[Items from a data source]
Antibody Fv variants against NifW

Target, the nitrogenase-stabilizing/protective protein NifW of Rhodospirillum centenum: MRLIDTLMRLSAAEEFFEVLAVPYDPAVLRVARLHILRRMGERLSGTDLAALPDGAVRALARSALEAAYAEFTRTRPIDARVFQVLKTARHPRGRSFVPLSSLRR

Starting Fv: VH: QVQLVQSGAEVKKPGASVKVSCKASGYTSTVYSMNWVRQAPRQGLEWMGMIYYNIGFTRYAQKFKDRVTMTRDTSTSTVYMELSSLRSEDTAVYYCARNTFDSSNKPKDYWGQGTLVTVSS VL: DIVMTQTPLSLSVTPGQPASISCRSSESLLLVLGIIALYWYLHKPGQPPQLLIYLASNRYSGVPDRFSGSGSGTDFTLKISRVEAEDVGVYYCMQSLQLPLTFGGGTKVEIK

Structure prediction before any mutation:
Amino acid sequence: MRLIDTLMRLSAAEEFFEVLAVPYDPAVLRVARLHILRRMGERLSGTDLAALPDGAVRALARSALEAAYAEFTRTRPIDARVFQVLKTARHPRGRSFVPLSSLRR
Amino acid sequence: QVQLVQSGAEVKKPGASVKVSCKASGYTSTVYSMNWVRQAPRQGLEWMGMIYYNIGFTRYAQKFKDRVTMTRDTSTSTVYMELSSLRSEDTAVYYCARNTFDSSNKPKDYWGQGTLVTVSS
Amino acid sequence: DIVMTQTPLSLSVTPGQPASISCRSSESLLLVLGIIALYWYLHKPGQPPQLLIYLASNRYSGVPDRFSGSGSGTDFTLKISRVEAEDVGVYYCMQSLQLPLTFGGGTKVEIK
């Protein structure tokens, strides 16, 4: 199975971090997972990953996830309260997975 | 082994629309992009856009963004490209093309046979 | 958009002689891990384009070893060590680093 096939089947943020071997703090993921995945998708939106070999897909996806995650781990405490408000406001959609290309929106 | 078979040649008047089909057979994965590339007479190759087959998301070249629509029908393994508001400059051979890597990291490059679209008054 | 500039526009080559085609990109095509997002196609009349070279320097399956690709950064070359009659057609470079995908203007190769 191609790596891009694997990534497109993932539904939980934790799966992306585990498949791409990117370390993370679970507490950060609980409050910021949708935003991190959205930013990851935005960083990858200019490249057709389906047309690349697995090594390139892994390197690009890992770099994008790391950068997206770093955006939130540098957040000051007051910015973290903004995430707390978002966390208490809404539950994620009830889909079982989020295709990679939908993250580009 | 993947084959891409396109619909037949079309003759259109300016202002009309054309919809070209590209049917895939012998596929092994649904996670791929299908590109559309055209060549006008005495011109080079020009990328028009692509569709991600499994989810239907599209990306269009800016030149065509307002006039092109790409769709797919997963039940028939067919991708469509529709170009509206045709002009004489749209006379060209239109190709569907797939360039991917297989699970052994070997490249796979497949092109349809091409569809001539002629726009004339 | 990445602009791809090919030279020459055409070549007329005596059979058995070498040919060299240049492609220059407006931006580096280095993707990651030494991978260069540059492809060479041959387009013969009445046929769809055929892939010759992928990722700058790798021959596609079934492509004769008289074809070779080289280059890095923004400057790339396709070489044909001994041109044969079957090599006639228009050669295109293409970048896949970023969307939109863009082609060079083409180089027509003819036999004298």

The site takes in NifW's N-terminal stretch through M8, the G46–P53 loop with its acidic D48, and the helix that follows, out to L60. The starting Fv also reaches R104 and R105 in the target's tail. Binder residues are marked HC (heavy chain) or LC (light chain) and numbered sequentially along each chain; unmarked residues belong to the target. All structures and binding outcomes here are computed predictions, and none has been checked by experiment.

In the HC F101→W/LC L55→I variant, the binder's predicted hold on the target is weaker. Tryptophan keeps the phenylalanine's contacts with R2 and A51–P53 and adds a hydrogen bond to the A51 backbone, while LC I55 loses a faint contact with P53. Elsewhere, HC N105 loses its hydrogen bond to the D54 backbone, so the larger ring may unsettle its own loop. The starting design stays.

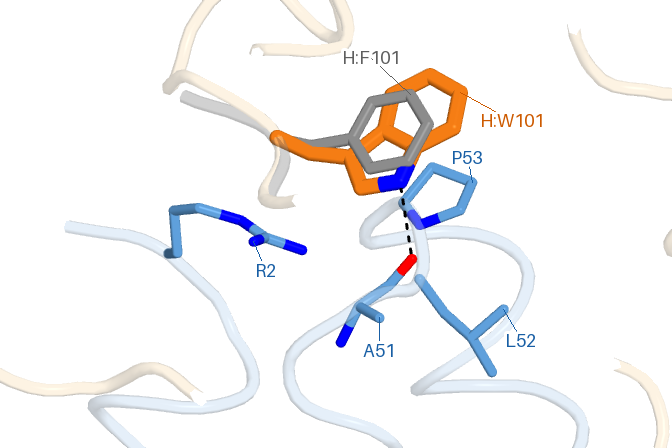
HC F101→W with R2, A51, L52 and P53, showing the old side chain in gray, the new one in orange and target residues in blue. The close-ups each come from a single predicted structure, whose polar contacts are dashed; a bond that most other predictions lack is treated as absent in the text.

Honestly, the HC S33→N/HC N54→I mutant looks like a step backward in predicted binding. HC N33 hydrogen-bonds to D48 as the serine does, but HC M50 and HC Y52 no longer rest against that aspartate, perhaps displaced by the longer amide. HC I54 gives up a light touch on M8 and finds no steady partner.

# WHAT THE TASK REQUIRES:
Reproduce the entries exactly, but only from their first line to the line holding "Structure prediction before", with that last line kept.

# ANSWER BELOW:
Antibody Fv variants against NifW

Target, the nitrogenase-stabilizing/protective protein NifW of Rhodospirillum centenum: MRLIDTLMRLSAAEEFFEVLAVPYDPAVLRVARLHILRRMGERLSGTDLAALPDGAVRALARSALEAAYAEFTRTRPIDARVFQVLKTARHPRGRSFVPLSSLRR

Starting Fv: VH: QVQLVQSGAEVKKPGASVKVSCKASGYTSTVYSMNWVRQAPRQGLEWMGMIYYNIGFTRYAQKFKDRVTMTRDTSTSTVYMELSSLRSEDTAVYYCARNTFDSSNKPKDYWGQGTLVTVSS VL: DIVMTQTPLSLSVTPGQPASISCRSSESLLLVLGIIALYWYLHKPGQPPQLLIYLASNRYSGVPDRFSGSGSGTDFTLKISRVEAEDVGVYYCMQSLQLPLTFGGGTKVEIK

Structure prediction before any mutation:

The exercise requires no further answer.